Items listed in a dataset:
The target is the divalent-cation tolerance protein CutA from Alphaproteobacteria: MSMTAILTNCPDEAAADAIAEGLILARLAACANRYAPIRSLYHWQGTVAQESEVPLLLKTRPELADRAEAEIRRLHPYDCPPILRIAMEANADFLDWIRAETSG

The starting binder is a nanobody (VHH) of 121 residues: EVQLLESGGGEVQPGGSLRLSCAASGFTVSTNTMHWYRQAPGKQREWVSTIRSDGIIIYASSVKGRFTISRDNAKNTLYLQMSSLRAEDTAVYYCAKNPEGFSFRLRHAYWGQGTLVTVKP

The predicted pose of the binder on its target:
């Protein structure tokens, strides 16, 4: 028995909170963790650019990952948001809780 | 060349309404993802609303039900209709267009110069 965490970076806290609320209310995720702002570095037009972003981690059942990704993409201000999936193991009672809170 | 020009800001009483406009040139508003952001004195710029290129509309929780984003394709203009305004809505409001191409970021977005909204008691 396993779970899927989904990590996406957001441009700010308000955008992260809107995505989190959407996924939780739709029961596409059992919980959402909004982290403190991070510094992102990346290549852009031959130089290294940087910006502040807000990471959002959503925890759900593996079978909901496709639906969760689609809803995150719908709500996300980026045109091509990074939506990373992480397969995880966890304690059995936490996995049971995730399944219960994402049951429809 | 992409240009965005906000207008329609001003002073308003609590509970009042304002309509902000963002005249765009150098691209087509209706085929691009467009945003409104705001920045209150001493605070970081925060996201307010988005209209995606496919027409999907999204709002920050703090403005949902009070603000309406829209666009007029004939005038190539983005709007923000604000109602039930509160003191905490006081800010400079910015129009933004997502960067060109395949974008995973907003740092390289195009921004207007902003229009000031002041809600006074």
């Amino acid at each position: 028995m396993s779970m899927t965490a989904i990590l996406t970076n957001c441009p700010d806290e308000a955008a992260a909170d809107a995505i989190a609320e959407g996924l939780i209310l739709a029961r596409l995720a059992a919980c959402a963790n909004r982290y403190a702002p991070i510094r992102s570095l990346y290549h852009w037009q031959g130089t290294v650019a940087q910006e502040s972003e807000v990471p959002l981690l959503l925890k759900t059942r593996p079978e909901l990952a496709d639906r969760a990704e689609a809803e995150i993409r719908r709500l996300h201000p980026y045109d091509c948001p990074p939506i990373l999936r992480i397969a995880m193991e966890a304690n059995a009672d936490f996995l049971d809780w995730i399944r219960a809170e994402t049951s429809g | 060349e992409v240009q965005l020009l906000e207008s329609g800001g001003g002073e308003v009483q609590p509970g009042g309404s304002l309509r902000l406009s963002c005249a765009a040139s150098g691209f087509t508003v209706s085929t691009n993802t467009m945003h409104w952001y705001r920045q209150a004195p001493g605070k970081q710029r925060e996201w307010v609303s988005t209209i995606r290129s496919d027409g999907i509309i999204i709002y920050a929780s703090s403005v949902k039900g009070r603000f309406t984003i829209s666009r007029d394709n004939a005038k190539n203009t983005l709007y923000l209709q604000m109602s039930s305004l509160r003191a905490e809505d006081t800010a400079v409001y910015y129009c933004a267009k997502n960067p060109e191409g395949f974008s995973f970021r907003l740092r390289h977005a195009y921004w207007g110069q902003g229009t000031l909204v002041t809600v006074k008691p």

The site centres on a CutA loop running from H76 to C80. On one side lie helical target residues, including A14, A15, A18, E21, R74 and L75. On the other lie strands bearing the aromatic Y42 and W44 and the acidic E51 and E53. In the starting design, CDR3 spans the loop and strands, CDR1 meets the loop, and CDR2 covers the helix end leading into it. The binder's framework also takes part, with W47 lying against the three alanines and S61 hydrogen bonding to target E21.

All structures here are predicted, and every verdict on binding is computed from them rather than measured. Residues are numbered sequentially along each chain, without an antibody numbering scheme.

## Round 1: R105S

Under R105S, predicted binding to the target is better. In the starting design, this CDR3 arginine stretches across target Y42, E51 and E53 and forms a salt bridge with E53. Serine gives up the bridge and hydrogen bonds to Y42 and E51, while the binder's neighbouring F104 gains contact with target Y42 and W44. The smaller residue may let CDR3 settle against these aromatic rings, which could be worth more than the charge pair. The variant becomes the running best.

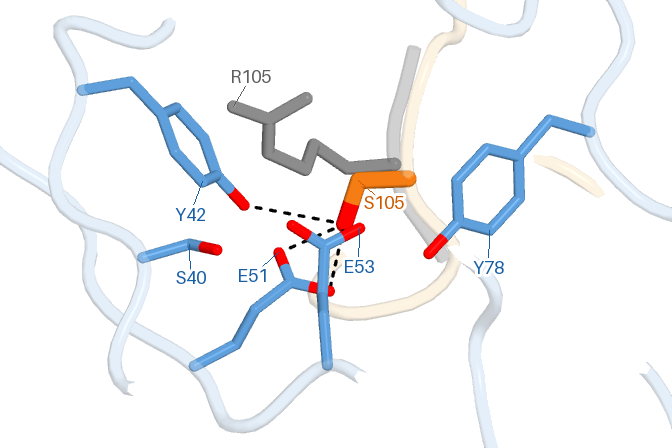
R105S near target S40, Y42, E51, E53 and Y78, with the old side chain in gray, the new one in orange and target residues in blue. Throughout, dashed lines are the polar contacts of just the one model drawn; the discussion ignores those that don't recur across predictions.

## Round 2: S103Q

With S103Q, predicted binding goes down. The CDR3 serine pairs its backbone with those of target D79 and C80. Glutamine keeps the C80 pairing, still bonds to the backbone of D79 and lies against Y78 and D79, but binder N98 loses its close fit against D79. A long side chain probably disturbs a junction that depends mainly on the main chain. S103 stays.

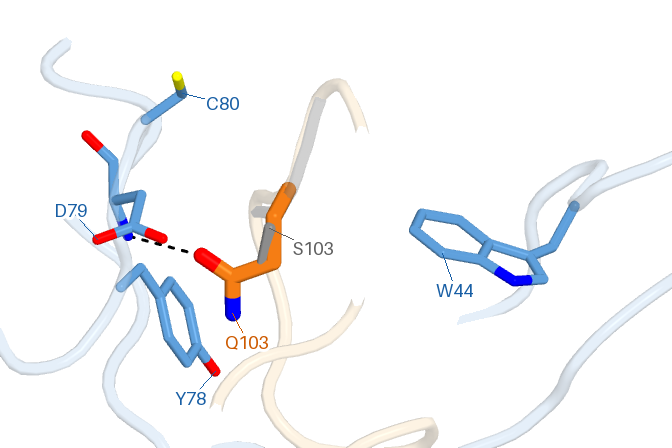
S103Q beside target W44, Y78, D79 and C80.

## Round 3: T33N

WHAT IS REQUIRED –
Each line in the entries above, starting at the line with "All structures here" and ending at the line with "## Round 1: R105S", is to be printed exactly, and only those lines.

SOLUTION TO THE EXERCISE –
All structures here are predicted, and every verdict on binding is computed from them rather than measured. Residues are numbered sequentially along each chain, without an antibody numbering scheme.

## Round 1: R105S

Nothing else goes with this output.